BRIEF: The required answer is every line of the data containing the word "NADP".

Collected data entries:

* * *

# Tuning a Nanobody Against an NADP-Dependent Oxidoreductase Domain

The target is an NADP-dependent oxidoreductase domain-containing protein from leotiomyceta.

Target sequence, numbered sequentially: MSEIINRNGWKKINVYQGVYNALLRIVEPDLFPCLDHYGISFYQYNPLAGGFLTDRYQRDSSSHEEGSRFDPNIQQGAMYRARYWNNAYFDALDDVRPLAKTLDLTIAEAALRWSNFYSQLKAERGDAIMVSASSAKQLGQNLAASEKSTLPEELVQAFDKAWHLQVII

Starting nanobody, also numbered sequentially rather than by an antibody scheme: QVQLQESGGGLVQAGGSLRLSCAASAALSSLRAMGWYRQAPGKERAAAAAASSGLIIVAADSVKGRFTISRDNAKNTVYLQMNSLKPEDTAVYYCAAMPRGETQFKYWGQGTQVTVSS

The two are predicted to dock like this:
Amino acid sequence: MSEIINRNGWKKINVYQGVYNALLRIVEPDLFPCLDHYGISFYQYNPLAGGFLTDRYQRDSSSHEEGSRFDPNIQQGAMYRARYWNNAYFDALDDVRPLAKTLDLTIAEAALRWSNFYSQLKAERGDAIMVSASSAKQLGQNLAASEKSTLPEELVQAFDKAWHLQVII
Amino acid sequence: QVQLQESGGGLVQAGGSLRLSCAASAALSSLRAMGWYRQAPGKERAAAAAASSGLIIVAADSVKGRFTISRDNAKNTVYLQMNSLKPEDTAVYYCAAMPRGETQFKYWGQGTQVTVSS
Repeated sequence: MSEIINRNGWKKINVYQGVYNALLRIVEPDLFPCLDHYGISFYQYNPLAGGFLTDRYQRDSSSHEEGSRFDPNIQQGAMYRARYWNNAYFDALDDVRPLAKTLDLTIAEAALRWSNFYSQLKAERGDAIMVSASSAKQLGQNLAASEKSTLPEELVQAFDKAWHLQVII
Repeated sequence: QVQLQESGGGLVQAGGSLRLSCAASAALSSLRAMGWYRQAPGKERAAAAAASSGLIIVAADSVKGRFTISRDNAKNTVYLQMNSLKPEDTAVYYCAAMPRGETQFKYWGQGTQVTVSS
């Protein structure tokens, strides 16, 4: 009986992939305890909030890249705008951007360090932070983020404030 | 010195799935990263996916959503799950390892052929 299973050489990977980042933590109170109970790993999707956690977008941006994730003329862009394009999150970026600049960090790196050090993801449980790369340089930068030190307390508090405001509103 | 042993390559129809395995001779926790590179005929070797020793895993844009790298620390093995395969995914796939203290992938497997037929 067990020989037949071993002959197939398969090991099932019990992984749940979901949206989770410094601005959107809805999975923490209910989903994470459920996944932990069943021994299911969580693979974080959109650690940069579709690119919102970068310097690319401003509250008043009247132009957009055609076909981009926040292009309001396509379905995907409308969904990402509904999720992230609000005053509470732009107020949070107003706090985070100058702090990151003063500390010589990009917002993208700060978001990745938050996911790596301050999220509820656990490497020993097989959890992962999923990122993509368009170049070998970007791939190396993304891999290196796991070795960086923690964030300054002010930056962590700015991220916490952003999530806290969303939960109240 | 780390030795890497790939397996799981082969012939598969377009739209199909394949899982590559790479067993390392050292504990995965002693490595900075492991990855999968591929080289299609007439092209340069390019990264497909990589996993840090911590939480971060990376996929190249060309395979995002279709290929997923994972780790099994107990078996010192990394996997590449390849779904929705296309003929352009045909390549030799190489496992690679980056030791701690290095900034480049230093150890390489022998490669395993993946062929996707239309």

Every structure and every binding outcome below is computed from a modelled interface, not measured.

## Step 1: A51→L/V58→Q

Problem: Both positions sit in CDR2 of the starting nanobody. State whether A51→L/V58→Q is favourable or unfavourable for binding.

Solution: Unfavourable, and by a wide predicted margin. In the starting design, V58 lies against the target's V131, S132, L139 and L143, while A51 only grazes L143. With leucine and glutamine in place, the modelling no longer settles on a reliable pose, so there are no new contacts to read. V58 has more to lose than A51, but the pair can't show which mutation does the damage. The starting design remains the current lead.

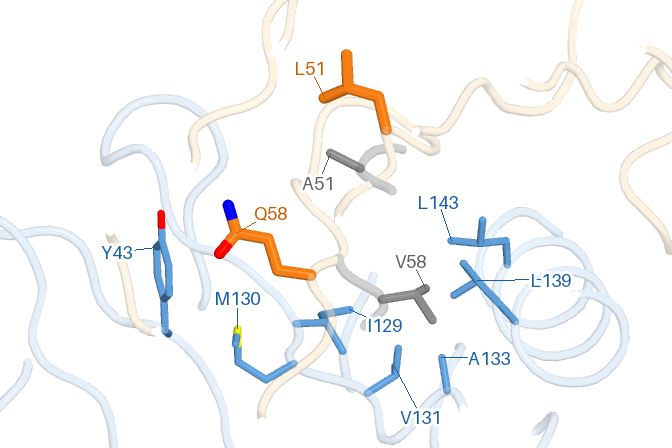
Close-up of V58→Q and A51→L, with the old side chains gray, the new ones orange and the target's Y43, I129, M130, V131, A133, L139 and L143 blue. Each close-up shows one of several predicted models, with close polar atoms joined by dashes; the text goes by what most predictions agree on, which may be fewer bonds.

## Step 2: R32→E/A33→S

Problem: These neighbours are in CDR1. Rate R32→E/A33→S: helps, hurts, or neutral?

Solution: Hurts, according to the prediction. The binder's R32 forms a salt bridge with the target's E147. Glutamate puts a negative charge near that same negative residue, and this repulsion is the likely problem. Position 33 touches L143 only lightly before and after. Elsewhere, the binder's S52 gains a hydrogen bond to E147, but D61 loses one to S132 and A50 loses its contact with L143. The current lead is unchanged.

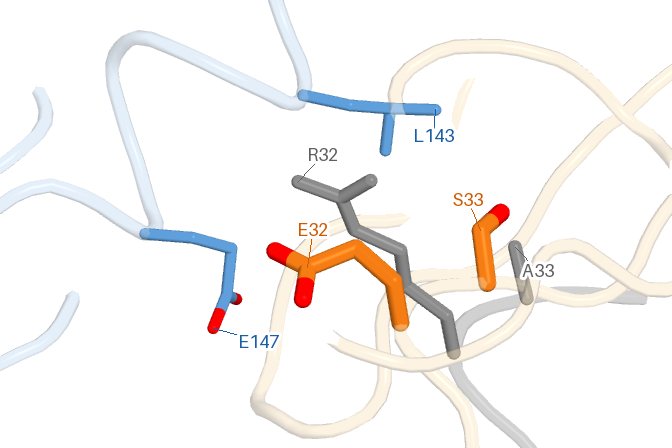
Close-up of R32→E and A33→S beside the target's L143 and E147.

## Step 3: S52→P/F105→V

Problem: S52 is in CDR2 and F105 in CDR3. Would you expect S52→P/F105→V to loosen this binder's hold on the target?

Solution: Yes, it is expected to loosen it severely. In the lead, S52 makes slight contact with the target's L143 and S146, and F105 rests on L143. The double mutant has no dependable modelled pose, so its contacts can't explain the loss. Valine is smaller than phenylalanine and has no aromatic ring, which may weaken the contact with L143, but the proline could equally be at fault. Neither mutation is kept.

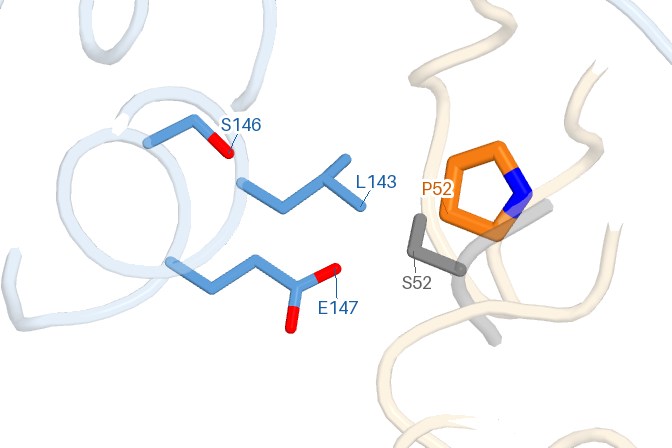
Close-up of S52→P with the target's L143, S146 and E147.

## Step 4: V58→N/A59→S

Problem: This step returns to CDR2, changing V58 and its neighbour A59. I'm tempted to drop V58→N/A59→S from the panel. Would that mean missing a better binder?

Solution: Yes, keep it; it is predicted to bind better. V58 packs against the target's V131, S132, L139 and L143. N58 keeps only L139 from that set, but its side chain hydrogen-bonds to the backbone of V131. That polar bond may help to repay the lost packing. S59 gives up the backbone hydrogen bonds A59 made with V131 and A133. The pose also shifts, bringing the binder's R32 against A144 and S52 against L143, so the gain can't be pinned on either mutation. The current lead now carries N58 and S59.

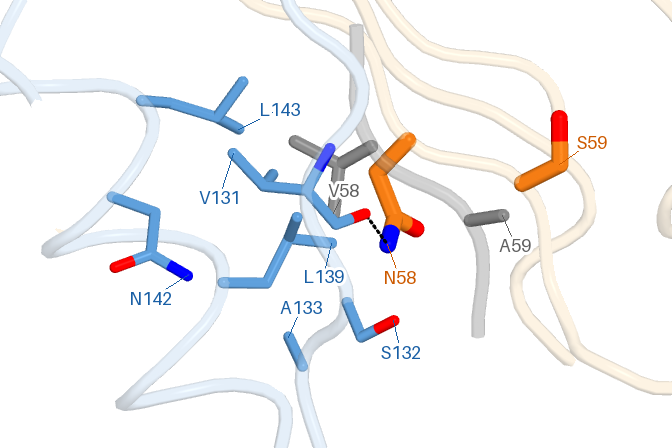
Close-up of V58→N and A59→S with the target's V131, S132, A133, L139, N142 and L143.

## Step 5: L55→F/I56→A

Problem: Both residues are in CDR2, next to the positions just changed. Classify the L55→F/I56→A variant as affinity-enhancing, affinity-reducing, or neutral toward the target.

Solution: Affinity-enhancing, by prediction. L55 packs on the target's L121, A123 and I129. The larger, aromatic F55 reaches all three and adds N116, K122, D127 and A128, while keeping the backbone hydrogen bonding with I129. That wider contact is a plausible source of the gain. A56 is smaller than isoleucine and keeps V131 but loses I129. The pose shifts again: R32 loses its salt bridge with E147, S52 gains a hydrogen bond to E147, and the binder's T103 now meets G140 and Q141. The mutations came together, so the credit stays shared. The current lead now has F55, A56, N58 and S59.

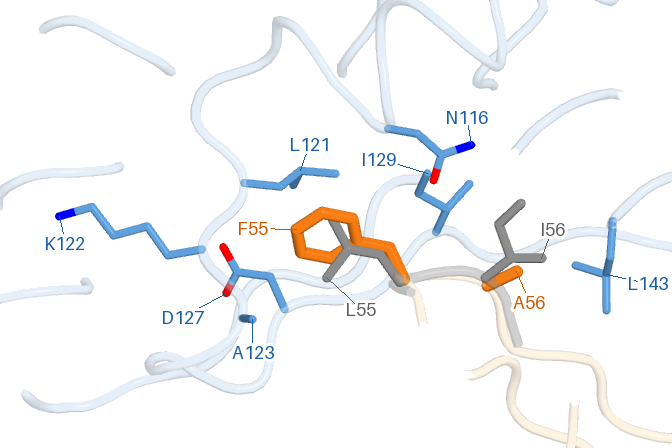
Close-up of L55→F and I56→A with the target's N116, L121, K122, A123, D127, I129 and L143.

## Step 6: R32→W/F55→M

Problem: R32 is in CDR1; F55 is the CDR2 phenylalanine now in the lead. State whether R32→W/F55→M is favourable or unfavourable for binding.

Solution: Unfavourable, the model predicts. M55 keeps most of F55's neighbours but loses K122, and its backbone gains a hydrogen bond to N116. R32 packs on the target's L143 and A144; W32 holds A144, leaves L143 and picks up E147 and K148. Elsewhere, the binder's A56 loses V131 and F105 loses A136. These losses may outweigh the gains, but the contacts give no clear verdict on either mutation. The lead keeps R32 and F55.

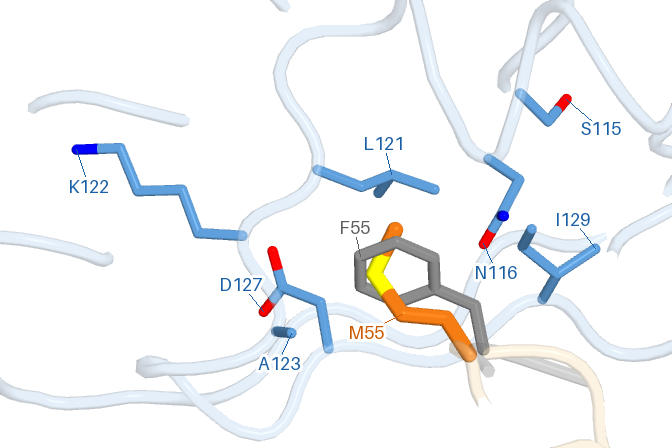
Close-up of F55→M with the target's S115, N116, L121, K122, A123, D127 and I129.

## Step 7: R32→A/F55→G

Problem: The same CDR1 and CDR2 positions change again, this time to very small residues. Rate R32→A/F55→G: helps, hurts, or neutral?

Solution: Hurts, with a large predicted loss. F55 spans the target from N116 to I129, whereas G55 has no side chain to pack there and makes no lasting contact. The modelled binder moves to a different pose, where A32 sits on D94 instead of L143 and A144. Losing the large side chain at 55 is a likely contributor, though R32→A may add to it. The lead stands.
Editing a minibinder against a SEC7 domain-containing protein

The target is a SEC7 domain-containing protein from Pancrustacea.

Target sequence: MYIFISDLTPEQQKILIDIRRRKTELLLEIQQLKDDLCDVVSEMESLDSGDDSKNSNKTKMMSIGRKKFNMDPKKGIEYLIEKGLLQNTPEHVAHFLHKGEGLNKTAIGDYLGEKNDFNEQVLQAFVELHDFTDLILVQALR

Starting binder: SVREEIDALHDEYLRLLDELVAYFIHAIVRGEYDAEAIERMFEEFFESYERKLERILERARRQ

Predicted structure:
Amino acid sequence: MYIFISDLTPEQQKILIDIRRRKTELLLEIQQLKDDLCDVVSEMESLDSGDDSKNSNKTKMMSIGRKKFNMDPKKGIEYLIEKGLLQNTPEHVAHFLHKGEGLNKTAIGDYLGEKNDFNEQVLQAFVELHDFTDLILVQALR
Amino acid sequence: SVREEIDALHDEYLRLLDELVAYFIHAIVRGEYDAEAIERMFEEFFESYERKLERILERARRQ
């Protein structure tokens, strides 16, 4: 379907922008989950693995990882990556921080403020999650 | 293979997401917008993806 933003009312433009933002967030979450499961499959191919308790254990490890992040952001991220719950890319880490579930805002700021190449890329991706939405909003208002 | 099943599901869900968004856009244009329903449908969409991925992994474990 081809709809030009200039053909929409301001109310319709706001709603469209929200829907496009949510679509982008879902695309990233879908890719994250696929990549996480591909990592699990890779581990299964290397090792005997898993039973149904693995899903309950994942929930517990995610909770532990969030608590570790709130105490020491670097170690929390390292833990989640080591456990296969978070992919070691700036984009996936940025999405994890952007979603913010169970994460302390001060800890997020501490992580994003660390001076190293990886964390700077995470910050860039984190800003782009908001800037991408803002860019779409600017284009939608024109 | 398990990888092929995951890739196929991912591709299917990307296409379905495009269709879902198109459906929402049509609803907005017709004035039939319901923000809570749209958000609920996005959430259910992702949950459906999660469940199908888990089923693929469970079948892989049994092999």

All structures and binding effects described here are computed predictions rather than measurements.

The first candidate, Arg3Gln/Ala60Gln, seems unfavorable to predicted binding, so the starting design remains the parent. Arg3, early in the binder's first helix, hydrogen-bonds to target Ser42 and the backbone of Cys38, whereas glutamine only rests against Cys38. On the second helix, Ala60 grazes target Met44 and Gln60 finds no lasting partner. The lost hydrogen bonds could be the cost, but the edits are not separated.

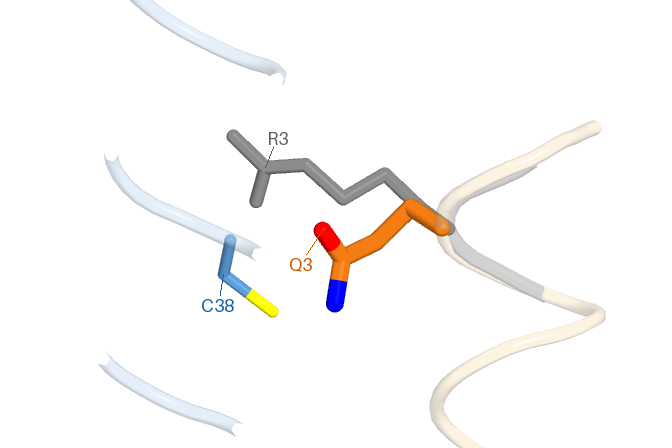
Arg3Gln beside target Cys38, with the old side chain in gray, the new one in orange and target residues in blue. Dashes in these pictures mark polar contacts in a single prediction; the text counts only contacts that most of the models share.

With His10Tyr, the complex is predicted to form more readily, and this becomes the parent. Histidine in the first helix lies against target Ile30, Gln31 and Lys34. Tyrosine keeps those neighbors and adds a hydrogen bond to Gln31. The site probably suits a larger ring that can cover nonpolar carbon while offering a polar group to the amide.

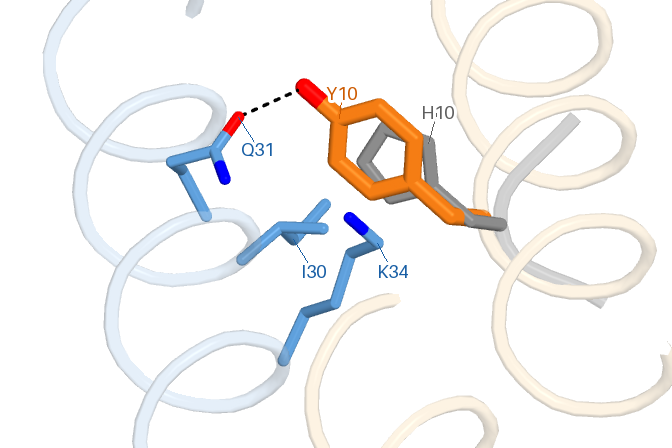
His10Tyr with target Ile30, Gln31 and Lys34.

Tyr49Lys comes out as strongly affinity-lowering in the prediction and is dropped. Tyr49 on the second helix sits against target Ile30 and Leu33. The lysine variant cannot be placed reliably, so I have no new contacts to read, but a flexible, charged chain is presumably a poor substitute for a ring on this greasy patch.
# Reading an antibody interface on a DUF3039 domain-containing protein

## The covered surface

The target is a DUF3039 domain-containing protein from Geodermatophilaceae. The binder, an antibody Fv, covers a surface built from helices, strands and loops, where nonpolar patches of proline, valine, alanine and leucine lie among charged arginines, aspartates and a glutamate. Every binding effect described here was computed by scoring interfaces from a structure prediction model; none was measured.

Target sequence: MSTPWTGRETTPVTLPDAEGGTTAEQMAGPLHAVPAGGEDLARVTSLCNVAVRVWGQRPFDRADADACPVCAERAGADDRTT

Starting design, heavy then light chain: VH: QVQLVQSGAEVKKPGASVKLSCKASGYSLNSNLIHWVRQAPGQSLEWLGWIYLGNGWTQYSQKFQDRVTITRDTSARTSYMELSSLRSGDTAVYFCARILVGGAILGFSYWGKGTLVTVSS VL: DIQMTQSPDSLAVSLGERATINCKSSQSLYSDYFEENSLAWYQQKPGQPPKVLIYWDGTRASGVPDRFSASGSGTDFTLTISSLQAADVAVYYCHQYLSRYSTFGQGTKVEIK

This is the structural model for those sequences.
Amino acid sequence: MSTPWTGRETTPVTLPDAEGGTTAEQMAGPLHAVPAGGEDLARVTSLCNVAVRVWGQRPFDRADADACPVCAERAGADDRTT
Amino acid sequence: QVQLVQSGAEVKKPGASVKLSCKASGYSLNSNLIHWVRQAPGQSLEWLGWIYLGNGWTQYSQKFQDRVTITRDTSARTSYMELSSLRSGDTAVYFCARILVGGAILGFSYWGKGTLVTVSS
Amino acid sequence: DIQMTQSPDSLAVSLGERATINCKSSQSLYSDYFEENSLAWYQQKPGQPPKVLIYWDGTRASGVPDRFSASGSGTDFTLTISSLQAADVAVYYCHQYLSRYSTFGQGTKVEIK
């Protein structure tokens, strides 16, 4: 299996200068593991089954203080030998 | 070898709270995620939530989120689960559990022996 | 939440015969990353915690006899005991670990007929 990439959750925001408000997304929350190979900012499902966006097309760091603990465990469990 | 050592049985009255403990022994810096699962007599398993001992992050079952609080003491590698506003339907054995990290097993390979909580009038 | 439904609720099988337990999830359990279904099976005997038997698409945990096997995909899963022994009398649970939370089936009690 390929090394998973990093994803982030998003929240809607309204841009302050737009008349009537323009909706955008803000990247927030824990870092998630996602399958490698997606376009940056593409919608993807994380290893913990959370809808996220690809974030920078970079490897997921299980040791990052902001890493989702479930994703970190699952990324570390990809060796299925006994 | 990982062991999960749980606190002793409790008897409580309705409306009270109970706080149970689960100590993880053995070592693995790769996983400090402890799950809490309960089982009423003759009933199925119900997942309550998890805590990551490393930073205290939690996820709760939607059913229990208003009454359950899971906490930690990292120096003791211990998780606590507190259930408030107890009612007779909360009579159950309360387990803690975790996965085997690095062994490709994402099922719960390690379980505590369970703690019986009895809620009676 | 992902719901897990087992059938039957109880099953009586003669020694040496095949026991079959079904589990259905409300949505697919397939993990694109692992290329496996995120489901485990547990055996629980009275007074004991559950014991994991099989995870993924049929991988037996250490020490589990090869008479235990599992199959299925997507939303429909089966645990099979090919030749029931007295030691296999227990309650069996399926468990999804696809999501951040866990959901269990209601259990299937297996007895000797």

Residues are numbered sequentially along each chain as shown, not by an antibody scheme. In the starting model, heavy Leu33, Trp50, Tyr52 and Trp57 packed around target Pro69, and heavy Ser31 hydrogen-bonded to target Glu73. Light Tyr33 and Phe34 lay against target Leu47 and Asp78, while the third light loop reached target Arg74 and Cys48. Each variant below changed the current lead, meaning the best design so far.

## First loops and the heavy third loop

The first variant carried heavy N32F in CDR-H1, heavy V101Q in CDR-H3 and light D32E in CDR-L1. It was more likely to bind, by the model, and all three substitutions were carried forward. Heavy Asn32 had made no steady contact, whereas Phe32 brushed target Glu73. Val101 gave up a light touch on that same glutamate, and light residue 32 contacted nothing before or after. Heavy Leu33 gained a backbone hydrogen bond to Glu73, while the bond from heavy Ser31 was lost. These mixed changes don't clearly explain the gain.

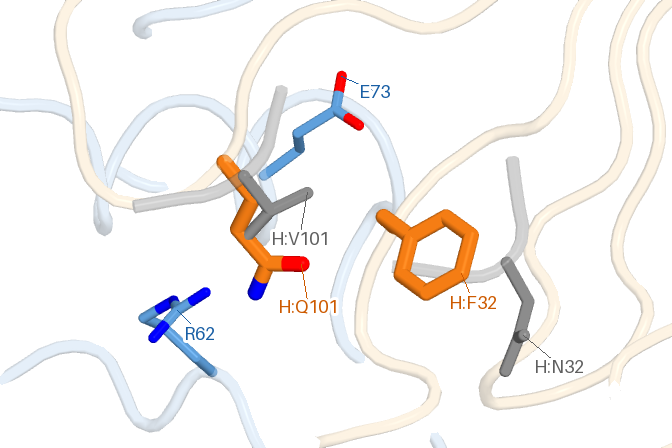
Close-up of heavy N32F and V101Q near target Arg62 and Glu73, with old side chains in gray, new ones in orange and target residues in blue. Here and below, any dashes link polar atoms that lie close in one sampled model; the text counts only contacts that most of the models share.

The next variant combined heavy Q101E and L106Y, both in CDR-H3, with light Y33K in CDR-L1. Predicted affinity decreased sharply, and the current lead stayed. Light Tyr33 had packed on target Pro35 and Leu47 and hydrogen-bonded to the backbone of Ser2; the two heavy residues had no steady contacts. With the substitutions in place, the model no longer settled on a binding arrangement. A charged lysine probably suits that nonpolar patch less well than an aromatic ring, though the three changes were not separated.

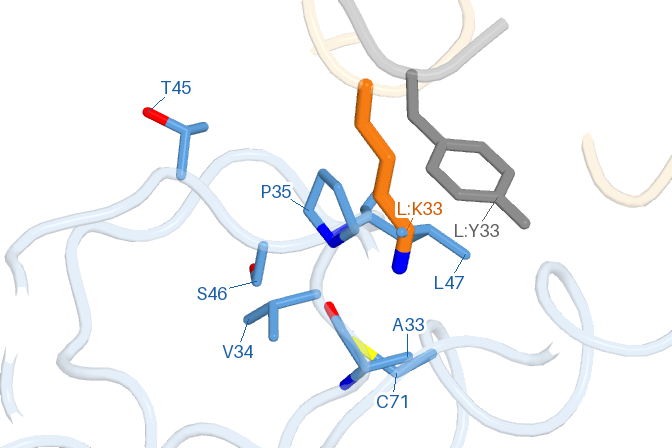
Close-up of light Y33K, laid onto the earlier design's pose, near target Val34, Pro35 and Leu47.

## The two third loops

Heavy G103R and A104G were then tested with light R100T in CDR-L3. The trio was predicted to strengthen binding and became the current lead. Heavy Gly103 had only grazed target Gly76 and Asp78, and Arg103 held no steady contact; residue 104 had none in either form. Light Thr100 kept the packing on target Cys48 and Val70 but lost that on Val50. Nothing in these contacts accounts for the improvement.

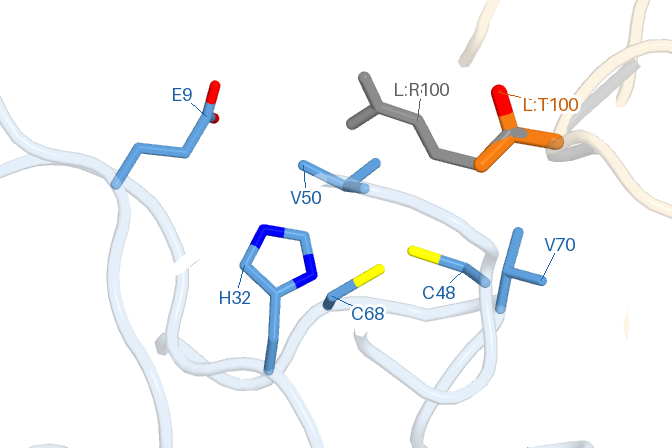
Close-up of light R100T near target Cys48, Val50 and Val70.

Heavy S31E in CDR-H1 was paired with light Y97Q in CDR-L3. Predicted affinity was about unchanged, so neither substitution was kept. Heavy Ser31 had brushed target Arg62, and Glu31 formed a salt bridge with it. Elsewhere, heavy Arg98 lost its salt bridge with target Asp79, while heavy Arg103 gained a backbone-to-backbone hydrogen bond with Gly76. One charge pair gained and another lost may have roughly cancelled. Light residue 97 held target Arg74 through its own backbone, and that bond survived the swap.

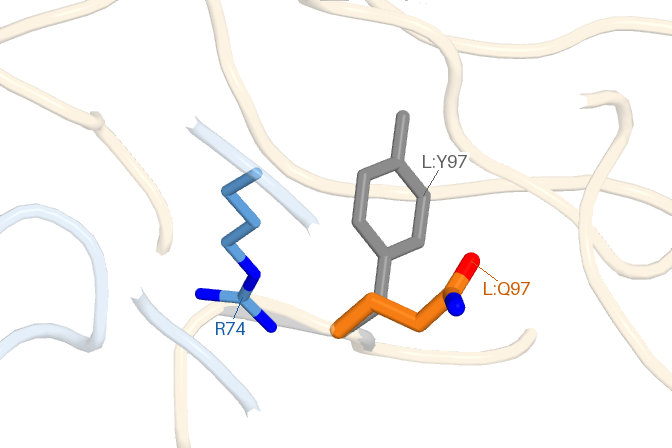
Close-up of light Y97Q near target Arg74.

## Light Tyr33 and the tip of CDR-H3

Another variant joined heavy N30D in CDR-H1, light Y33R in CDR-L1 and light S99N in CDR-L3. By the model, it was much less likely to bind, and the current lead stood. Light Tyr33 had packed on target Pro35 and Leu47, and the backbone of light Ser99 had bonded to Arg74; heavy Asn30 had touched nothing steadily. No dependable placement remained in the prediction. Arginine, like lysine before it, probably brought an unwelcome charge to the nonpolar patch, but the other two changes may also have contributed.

* * *

RESULT FOR THIS EXERCISE:
# Tuning a Nanobody Against an NADP-Dependent Oxidoreductase Domain
The target is an NADP-dependent oxidoreductase domain-containing protein from leotiomyceta.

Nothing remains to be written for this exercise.